Alguns insurgentes portavam armas brancas e pareciam estar famintos, disse uma fonte ao Cabo Ligado. Os insurgentes, no entanto, asseguraram aos habitantes locais que não pretendiam fazer mal, emulando a abordagem conciliatória que adoptaram em relação às comunidades costeiras de Macomia. As forças de segurança reforçaram Quissanga e Metuge em resposta a estes movimentos, mas não foram relatadas quaisquer acções ofensivas dos insurgentes. Houve, no entanto, relatos não confirmados de que um barco que transportava cerca de 40 insurgentes tentou desembarcar algures a norte de Pemba no dia 25 de Outubro, mas abortou devido à concentração das forças de segurança.
A deslocação para sul coloca os insurgentes mais perto da capital da província, Pemba, e da autoestrada N1/N14, que a liga às concessões mineiras nos distritos de Ancuabe, Montepuez e Balama. No passado, bastava um pequeno número de insurgentes que ameaçavam estas concessões para que as operações fossem suspensas, causando graves perturbações económicas. Em Fevereiro deste ano, cerca de 30 insurgentes entraram em confronto com as forças de segurança em Nairoto, Montepuez, matando cinco pessoas, o que levou a Gemfields a evacuar o pessoal de um dos seus projectos de mineração de ouro. Na semana anterior, o Estado Islâmico tinha-se vangloriado de “atacar a economia do governo moçambicano” na sua publicação, Al-Naba. Este poderia ser um motivo realista por detrás do avanço para o sul. Em todo caso, demonstra a capacidade duradoura da insurgência de escapar à contenção e aparecer em qualquer parte da província a qualquer momento, apesar dos esforços das forças de segurança.

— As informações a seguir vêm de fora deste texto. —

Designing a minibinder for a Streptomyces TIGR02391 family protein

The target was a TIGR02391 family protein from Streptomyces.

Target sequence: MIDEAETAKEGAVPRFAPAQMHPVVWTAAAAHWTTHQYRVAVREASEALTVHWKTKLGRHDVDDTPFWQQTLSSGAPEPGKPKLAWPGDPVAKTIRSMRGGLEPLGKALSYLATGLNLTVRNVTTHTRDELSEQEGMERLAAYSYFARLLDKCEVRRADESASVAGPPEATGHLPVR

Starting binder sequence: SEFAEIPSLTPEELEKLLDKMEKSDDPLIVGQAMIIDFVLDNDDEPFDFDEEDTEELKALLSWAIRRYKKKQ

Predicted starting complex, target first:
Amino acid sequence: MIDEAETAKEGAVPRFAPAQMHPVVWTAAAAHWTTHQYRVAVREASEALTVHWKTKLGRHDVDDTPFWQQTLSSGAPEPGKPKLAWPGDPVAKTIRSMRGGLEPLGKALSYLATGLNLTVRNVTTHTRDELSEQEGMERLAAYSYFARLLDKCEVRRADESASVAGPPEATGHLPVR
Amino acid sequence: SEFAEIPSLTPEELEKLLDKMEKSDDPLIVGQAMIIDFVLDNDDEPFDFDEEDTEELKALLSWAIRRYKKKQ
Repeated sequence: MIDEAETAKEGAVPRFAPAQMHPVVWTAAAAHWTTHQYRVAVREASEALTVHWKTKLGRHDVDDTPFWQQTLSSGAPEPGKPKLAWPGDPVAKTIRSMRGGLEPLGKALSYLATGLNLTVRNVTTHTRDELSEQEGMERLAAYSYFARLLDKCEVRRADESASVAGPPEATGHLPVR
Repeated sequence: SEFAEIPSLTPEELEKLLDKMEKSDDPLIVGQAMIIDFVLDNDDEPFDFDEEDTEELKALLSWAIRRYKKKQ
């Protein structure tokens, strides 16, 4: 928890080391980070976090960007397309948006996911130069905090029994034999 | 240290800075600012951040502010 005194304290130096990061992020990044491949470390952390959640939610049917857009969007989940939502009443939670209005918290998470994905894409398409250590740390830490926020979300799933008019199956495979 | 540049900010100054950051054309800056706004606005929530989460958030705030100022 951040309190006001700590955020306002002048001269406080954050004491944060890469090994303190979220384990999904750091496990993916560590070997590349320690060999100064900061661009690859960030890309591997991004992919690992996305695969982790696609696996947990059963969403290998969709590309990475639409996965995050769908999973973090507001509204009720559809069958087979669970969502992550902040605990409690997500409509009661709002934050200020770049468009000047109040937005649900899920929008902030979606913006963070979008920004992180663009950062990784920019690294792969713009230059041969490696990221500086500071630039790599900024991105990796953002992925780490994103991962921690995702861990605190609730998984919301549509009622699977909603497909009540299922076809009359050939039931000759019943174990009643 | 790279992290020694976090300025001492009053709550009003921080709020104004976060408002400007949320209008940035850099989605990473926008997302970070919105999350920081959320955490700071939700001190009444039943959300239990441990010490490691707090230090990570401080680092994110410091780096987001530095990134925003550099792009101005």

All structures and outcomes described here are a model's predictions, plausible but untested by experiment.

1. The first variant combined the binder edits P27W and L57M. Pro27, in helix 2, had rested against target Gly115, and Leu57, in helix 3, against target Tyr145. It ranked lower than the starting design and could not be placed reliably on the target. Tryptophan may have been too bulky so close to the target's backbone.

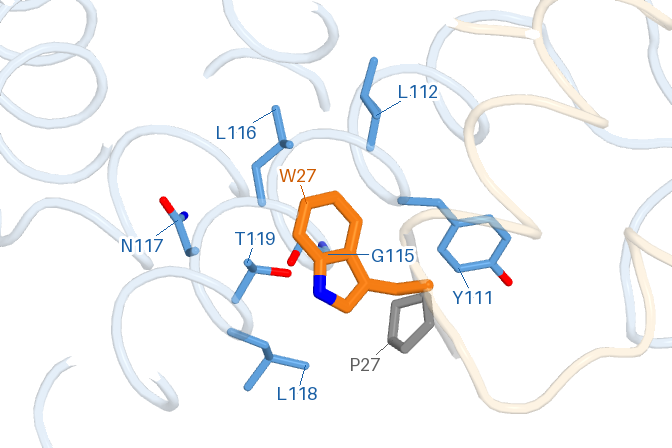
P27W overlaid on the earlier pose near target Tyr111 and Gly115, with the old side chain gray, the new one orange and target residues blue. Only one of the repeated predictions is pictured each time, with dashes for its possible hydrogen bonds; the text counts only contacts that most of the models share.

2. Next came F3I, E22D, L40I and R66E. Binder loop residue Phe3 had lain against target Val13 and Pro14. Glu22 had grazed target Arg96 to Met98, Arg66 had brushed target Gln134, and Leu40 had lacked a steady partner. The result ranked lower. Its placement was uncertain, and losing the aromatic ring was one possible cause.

Também é possível que este movimento para o sul tenha sido forçado aos insurgentes por operações contínuas e intermitentes, conhecidas como Operação Golpe Duro, pelas forças de segurança na floresta de Catupa de Macomia, onde fontes de segurança acreditam que pelo menos uma base insurgente poderá ainda estar activa. O aparecimento de insurgentes em Quissanga poderá, portanto, reflectir algum sucesso das tropas moçambicanas e da Comunidade de Desenvolvimento da África Austral. A experiência anterior sugere que os insurgentes não têm redes para manter uma presença nos distritos do sul, tornando o seu movimento para o sul provavelmente um meio de evitar o Golpe Duro e regressar aos seus redutos tradicionais ao longo do rio Messalo. Isto representa um risco para o distrito de Muidumbe em particular, bem como para as zonas oeste e sul do distrito de Mocímboa da Praia. Isto representa uma ameaça real para os residentes dessas áreas.